In this assay MCA is performed for the amplicons generated from MS PCR. The melting temperature of an amplicon is dependent on its length and base composition. Amplicons generated from methylated templates have 5-methylcytosine in the positions corresponding to cytosine and they have higher melting temperatures than amplicons from unmethylated templates, which contain thymines. When methylation-independent primers are used, this allows the amplification of both methylated and unmethylated sequences which are seen as distinct melting peaks. (Candiloro et al 2011)

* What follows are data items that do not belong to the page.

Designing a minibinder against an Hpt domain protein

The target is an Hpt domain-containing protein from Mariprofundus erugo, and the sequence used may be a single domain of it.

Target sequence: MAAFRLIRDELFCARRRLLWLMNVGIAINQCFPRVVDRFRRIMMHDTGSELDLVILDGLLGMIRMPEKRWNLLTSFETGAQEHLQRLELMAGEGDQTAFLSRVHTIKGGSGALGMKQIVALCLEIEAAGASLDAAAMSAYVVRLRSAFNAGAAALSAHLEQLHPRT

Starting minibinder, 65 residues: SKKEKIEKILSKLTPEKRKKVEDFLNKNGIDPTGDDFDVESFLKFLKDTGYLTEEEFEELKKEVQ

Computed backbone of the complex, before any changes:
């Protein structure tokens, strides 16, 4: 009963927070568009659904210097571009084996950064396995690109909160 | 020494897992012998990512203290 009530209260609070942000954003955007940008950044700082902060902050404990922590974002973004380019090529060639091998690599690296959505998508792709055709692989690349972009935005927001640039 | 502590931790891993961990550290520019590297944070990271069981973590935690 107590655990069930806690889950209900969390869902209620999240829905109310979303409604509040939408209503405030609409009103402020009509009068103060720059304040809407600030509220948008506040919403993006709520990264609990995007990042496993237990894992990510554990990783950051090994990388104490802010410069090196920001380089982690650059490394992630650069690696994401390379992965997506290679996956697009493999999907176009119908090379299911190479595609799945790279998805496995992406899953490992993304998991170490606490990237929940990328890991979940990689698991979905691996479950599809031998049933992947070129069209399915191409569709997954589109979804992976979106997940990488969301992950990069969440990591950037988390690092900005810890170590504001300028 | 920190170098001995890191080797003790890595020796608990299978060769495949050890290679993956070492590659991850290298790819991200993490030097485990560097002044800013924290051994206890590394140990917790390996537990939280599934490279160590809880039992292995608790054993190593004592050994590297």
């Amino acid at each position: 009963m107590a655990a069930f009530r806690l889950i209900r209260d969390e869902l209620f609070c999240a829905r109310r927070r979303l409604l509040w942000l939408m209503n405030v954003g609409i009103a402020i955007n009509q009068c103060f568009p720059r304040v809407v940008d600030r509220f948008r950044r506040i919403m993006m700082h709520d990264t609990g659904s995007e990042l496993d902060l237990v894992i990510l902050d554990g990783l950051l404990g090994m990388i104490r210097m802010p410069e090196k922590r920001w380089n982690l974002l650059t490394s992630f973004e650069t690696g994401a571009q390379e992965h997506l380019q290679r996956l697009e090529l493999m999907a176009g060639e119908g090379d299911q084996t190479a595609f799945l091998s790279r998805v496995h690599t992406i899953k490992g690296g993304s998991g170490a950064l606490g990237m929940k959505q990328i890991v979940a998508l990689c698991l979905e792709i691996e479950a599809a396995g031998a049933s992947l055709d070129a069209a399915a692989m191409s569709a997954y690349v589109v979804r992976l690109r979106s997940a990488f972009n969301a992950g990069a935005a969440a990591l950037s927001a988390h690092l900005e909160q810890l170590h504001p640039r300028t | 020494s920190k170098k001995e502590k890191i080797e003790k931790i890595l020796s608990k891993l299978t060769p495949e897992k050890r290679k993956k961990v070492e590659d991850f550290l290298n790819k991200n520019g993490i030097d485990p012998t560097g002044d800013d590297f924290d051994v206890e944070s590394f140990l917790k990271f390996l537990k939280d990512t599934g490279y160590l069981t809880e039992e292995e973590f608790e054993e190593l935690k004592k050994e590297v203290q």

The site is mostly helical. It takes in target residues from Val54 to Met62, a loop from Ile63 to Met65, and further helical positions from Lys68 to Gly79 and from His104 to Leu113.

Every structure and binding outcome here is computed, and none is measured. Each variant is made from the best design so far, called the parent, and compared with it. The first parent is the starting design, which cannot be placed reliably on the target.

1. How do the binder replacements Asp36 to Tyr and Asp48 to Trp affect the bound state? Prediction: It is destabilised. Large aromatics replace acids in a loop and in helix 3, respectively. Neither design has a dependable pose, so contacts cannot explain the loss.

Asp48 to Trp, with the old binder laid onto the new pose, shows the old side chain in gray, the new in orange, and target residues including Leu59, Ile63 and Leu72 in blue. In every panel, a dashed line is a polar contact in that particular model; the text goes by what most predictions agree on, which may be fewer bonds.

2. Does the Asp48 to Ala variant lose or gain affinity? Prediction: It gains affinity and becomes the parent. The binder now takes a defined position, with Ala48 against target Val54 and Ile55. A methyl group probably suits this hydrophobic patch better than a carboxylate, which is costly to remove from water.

Previously described dTP-MCA assay does not discriminate between PMs and FMs. However the msTP-PCR MCA can differentiate PMs from FMs. Therefore only FMs cab be subjected to sizing by Southern analysis. The msTP-PCR MCA assay is rapid and less labor-intensive than Southern blotting or even the newer PCR and capillary electrophoresis– based tests. This assay also ideal for population-based newborn or early childhood screening of FXS. (bs-mca——–ref nus 2013)

1.12.10. Matrix-assisted laser desorption/ionization-time of flight mass spectrometry (MALDI-TOF MS)

Southern blot analysis provides the number of the CGG repeats and methylation status for all types of FMR1 alleles. But one of its limitations is that it targets methylation of only a few CpG sites located on the CpG island in 5′ of the repeat region. Recently developed test for FXS targets biomarkers located in the CpG sites.

Two novel epigenetic markers called fragile X–related epigenetic elements 1 and 2 (FREE1 and FREE2) were identified and they are related to FMRP expression (inversely correlated with FMRP production) and cognitive impairment in FM individuals. These elements are located on either side of the repeat region and are different from the sites routinely analyzed using methylation-sensitive SB.

FREE1 is located on the 5‘ region of CGG repeats. FREE2 is located on the exon 1/intron 1 boundary of the FMR1 gene. FREE2 allows identifying FM males and females with 100% specificity and sensitivity but could not distinguish between PM carriers and healthy controls or between PM carriers and high functioning males with un methylated FM alleles (Godler et al 2010, Godler et al 2011, Godler et al 2012, Godler et al 2013, ) .

1.13 Ethical aspects

Genetic testing is a complex ethical and social concern. The use of patient sample requires informed consent from individual. If the study population is children or mentally impaired consent should be obtained from parent or guardian. Explanation of the research and its potential outcome is must. Each individual is entitled to privacy and confidentiality in terms of the protection of their personal data and research findings.

Current guidelines state that genetic testing of children is recommended only if a clear benefit can be offered. Fragile X testing for children less than 18 years of age must be approached carefully, with medical and emotional benefits to the child weighed against potential harms.